| TASK GOAL |
Please filter the entries and return only the lines that include "loss".

##### SOURCE INFORMATION #####

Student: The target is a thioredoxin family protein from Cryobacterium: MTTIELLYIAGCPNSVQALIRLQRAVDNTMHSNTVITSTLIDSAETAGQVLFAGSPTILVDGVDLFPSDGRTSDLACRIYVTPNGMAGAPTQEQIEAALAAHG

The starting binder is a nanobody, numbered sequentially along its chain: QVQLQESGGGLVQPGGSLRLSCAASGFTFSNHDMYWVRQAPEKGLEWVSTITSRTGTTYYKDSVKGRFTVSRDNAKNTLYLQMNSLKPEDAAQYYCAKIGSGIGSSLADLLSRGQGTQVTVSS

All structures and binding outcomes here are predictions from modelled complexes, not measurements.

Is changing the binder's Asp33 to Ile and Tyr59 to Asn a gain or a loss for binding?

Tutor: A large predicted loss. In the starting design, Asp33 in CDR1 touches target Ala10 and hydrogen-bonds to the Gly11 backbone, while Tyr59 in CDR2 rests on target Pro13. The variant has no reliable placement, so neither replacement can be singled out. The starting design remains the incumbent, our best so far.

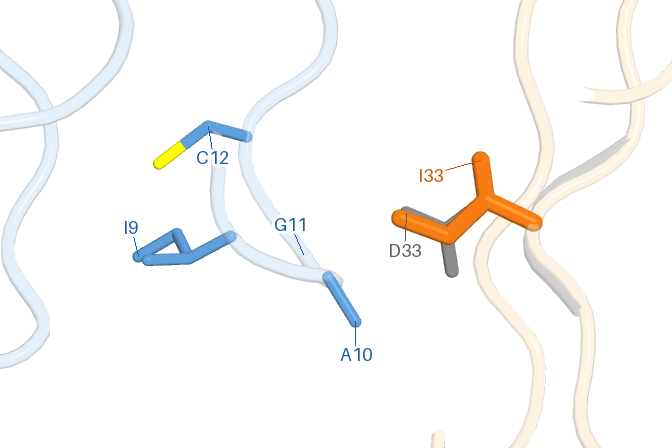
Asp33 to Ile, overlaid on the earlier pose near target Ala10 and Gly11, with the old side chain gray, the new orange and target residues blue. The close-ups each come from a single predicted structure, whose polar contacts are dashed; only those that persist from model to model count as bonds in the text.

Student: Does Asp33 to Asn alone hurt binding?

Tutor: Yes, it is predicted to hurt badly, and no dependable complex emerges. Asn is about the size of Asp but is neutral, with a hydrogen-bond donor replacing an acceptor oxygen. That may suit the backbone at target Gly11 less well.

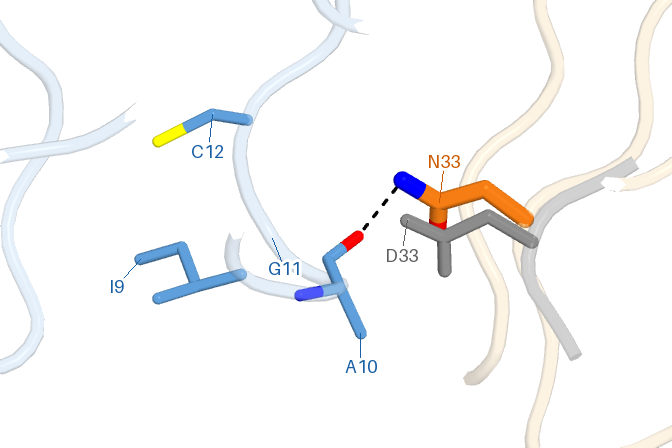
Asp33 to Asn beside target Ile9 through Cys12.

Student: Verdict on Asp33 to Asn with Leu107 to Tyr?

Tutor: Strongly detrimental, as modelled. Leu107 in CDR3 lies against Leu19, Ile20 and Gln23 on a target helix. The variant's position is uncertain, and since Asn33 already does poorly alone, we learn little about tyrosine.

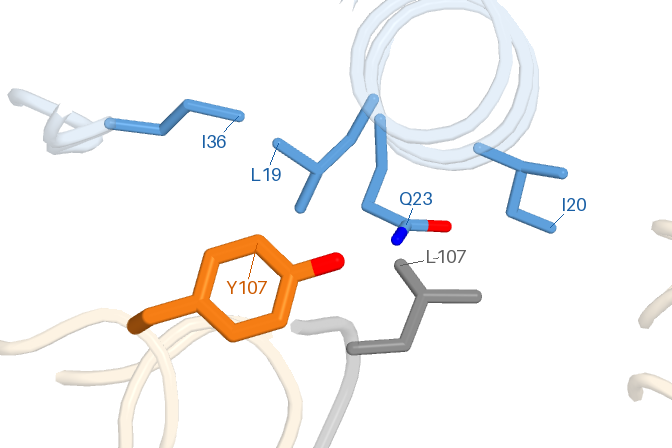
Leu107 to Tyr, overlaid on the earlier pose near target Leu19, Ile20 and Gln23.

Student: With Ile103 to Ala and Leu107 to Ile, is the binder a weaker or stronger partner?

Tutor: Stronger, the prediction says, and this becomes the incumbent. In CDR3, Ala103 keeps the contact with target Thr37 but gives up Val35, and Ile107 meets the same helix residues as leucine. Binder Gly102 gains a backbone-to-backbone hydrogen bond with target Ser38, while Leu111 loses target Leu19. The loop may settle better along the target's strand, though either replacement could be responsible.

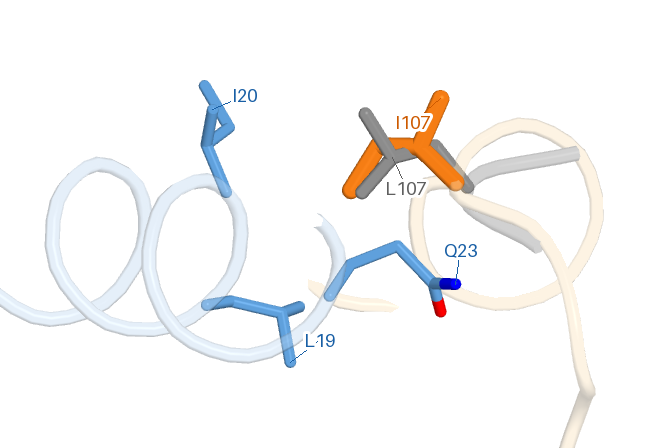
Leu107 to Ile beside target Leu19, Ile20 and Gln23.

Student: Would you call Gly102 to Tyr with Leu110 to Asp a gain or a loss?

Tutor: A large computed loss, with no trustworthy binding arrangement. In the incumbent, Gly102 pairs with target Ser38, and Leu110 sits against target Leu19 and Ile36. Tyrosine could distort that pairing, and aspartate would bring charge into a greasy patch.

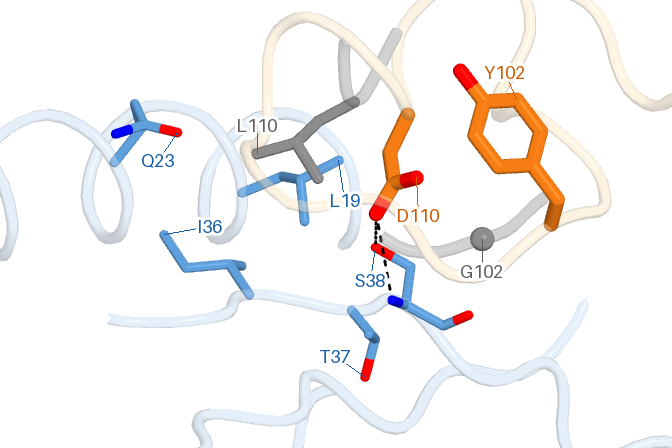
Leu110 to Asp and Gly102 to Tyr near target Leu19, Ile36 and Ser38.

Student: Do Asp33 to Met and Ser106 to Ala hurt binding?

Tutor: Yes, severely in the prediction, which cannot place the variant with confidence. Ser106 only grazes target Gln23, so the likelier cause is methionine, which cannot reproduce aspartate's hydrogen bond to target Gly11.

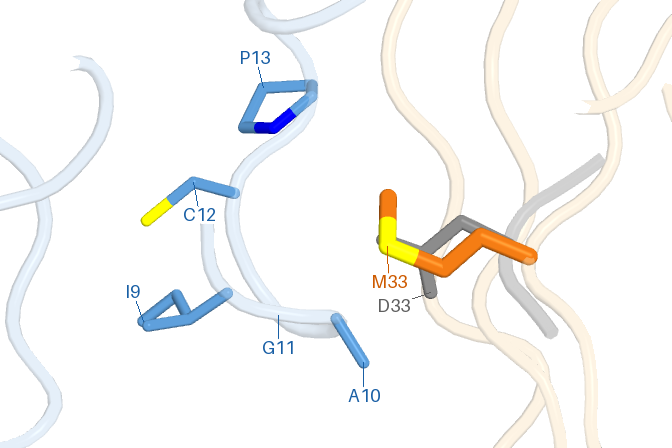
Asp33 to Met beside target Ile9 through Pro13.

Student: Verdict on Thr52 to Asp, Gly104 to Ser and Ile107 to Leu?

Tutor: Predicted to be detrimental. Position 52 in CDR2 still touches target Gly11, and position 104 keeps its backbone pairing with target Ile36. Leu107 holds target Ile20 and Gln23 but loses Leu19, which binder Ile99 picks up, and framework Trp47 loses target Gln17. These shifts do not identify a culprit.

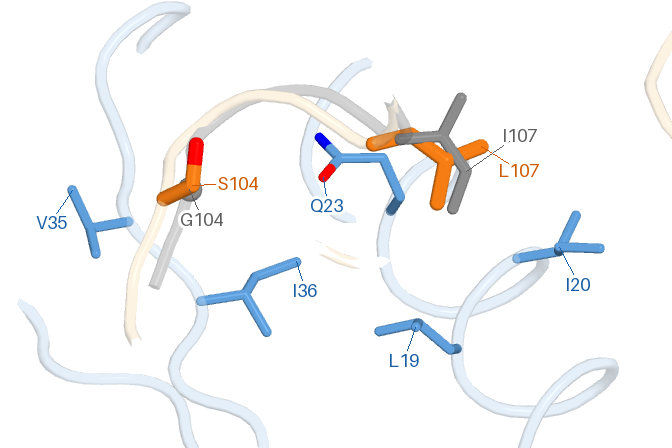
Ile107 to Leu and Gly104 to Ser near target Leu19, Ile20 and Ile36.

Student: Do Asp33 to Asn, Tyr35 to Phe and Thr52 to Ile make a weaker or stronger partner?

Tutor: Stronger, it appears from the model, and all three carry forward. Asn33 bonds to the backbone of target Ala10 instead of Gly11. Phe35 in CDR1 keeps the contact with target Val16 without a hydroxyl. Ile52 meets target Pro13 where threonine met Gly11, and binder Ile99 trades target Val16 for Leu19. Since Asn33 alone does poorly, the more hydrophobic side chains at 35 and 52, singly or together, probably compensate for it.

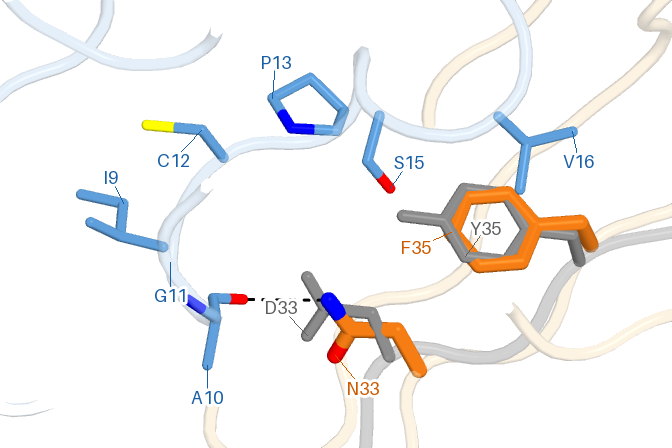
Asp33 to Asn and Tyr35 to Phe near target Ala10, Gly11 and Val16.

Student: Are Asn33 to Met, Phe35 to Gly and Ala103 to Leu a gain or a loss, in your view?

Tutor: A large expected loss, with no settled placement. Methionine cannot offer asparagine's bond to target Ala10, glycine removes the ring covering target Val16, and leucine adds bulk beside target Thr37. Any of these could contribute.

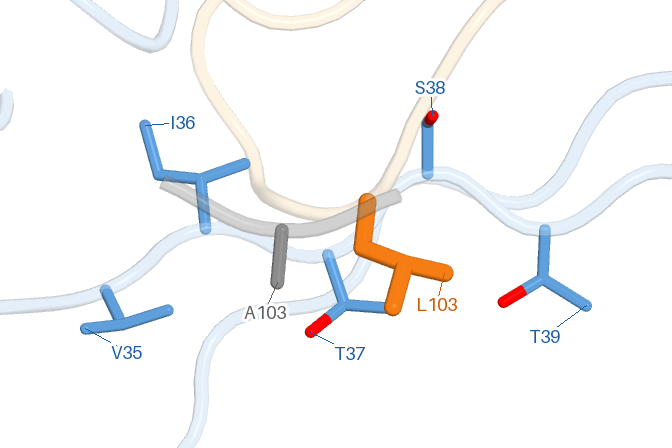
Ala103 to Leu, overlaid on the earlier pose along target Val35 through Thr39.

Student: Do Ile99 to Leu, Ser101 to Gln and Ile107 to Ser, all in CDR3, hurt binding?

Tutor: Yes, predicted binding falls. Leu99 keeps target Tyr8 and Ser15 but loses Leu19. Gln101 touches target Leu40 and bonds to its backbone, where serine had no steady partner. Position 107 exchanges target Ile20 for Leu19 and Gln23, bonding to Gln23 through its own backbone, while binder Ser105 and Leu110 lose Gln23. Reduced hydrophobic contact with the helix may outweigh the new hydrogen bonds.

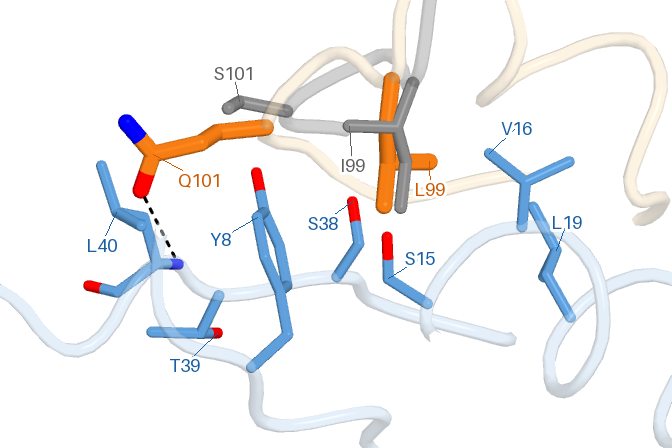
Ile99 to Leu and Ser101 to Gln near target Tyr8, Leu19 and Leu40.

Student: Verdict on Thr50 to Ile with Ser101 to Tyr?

#####

| EXERCISE OUTPUT |
Is changing the binder's Asp33 to Ile and Tyr59 to Asn a gain or a loss for binding?
Tutor: A large predicted loss. In the starting design, Asp33 in CDR1 touches target Ala10 and hydrogen-bonds to the Gly11 backbone, while Tyr59 in CDR2 rests on target Pro13. The variant has no reliable placement, so neither replacement can be singled out. The starting design remains the incumbent, our best so far.
Student: Would you call Gly102 to Tyr with Leu110 to Asp a gain or a loss?
Tutor: A large computed loss, with no trustworthy binding arrangement. In the incumbent, Gly102 pairs with target Ser38, and Leu110 sits against target Leu19 and Ile36. Tyrosine could distort that pairing, and aspartate would bring charge into a greasy patch.
Student: Are Asn33 to Met, Phe35 to Gly and Ala103 to Leu a gain or a loss, in your view?
Tutor: A large expected loss, with no settled placement. Methionine cannot offer asparagine's bond to target Ala10, glycine removes the ring covering target Val16, and leucine adds bulk beside target Thr37. Any of these could contribute.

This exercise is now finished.